Pharma has a bogus number called Average Wholesale Price (AWP), which is an amorphous number that changes at their whim. This number is discounted to providers on what they pay which determines their costs after co-pays. The end user of the prescriptions never know the real cost to their insurance for the drugs they take because they see the co-pay and may never look at the explanation of benefits (EOB). Wholesales such as McKesson, Amerisource, etc. all screw with the numbers to make it impossible to know the true cost of the drugs.

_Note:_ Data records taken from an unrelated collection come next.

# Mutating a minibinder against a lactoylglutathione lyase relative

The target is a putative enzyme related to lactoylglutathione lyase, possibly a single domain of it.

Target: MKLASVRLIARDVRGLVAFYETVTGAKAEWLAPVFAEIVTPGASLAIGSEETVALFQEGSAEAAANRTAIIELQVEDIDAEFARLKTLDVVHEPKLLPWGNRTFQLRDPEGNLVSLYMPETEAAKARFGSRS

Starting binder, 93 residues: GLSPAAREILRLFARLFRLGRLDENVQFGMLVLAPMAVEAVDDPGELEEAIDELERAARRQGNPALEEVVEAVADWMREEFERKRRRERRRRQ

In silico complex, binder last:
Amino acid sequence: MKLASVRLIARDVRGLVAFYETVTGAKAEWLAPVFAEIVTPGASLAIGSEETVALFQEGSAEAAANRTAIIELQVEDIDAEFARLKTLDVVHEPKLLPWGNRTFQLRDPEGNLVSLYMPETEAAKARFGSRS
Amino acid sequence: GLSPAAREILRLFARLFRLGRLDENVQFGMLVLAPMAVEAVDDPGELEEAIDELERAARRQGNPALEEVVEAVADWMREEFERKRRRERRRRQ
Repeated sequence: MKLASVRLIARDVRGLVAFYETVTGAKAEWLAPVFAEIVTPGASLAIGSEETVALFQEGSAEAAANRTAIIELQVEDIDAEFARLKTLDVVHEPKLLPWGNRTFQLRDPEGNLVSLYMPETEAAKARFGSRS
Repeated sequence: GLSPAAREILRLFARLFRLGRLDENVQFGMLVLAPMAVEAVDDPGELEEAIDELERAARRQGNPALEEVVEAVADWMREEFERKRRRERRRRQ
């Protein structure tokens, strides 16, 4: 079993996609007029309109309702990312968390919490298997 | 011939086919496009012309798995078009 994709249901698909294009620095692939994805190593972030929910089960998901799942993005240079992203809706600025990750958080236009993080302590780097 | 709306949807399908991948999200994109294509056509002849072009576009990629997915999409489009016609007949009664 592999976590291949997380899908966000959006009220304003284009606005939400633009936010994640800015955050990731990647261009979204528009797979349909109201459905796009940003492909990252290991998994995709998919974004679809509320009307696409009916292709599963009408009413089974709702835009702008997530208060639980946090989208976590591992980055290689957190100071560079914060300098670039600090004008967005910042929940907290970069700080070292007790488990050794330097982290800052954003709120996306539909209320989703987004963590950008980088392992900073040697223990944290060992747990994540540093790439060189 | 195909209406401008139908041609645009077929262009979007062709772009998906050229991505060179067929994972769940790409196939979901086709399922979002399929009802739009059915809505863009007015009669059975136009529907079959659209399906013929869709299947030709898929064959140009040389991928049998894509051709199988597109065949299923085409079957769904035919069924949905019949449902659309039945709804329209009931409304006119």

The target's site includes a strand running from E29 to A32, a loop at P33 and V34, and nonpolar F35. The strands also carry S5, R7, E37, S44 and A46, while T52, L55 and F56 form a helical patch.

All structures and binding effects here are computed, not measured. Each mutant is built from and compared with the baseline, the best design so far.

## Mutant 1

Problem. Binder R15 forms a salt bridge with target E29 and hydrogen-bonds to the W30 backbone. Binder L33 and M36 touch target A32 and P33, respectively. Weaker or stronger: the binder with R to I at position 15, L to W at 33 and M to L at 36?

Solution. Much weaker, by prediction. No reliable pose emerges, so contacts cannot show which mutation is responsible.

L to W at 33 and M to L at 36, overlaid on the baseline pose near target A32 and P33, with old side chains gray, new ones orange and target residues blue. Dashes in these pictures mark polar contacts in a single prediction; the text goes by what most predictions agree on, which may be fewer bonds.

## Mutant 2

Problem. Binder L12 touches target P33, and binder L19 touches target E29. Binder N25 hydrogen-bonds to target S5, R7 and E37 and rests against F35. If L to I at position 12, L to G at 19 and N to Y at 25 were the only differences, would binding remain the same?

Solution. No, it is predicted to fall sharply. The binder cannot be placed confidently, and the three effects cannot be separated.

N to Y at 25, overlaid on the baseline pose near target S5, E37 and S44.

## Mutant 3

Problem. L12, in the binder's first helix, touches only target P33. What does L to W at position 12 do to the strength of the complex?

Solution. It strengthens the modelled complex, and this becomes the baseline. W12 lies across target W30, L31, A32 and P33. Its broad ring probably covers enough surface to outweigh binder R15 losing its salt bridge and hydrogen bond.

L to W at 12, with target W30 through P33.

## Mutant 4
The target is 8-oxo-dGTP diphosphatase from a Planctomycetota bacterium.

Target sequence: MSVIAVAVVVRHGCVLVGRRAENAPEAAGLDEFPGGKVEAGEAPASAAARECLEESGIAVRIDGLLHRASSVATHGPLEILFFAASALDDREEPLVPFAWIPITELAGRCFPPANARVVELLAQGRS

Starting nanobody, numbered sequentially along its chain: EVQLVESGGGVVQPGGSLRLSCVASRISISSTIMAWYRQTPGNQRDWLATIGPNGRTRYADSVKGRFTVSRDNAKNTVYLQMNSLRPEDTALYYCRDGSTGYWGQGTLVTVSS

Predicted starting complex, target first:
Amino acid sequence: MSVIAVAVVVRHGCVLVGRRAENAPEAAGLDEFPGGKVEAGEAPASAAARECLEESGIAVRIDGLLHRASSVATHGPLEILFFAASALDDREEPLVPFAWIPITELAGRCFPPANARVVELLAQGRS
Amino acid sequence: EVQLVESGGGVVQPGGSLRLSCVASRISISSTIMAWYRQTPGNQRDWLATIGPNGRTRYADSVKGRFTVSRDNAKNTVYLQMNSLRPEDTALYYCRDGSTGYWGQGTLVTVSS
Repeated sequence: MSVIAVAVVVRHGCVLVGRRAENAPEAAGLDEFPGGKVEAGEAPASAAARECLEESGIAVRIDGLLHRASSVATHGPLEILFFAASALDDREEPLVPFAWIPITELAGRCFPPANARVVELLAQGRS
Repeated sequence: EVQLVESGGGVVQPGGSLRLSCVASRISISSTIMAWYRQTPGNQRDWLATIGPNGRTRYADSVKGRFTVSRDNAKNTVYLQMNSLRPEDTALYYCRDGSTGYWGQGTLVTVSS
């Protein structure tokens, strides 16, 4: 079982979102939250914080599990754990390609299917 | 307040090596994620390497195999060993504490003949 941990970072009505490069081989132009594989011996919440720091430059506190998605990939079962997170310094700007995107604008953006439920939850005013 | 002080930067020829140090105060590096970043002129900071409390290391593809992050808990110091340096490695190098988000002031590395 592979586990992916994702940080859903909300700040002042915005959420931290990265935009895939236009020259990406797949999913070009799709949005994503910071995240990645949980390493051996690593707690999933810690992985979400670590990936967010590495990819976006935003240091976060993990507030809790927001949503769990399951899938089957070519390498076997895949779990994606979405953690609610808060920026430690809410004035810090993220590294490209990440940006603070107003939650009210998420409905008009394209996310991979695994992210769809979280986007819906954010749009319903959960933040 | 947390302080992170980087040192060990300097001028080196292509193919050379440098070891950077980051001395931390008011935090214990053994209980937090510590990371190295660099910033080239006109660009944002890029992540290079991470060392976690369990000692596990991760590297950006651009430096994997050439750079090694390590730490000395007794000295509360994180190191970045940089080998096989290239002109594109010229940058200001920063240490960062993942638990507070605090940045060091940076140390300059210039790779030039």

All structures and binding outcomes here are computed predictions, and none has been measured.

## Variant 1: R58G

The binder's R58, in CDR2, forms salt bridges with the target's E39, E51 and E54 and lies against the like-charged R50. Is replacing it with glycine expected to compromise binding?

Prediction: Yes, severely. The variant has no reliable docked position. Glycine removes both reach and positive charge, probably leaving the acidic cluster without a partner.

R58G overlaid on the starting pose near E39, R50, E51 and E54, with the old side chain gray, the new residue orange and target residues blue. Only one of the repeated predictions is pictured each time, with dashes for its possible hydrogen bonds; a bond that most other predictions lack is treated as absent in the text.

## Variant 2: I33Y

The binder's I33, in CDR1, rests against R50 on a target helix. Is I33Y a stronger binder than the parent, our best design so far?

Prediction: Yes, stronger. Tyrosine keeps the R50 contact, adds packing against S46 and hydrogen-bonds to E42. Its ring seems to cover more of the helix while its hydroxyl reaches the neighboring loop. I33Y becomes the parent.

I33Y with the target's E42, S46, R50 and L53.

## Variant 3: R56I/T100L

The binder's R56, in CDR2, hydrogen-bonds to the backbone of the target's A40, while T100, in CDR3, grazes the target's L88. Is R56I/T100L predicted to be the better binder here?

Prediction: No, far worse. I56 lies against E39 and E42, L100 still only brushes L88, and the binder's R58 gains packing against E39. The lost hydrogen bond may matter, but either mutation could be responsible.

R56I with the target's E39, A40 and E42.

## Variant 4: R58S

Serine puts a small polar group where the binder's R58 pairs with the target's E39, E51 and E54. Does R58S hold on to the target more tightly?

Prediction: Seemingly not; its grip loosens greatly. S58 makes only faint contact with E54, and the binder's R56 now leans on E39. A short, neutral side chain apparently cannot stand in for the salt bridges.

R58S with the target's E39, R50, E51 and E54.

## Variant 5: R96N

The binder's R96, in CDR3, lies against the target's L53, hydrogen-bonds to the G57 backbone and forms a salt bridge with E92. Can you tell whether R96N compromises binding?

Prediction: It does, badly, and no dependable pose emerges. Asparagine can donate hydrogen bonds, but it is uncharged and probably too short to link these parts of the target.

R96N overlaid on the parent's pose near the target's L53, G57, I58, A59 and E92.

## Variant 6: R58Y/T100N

If we want real reform in pharma, the FDA and FTC should require a "stated price" for every branded and generic drug from the manufacturers themselves. The known price should not be different for CVS, Rite-aid, Walgreens or Walmart, SEIU, Teamsters, etc. regardless of wholesaler. Wholesalers can then set their prices and base contracts on what they are willing to charge.
The manufactured price should be the stated price regardless of insurance. The providers can then negotiate from a real number. Medicare and Medicaid can negotiate for pricing based on their amazing volumes instead of having some amorphous number that overcharges the taxpayer to benefit the manufacturers and wholesalers by hidden figure numbers games.
As with many private plans, Medicare and Medicaid should require generics when available. A 90 day supply at $180 for a brand ($30 co-pay in private plans) can cost as little as $30 for a generic ($10 co-pay in private plans). Let market forces protect the taxpayer.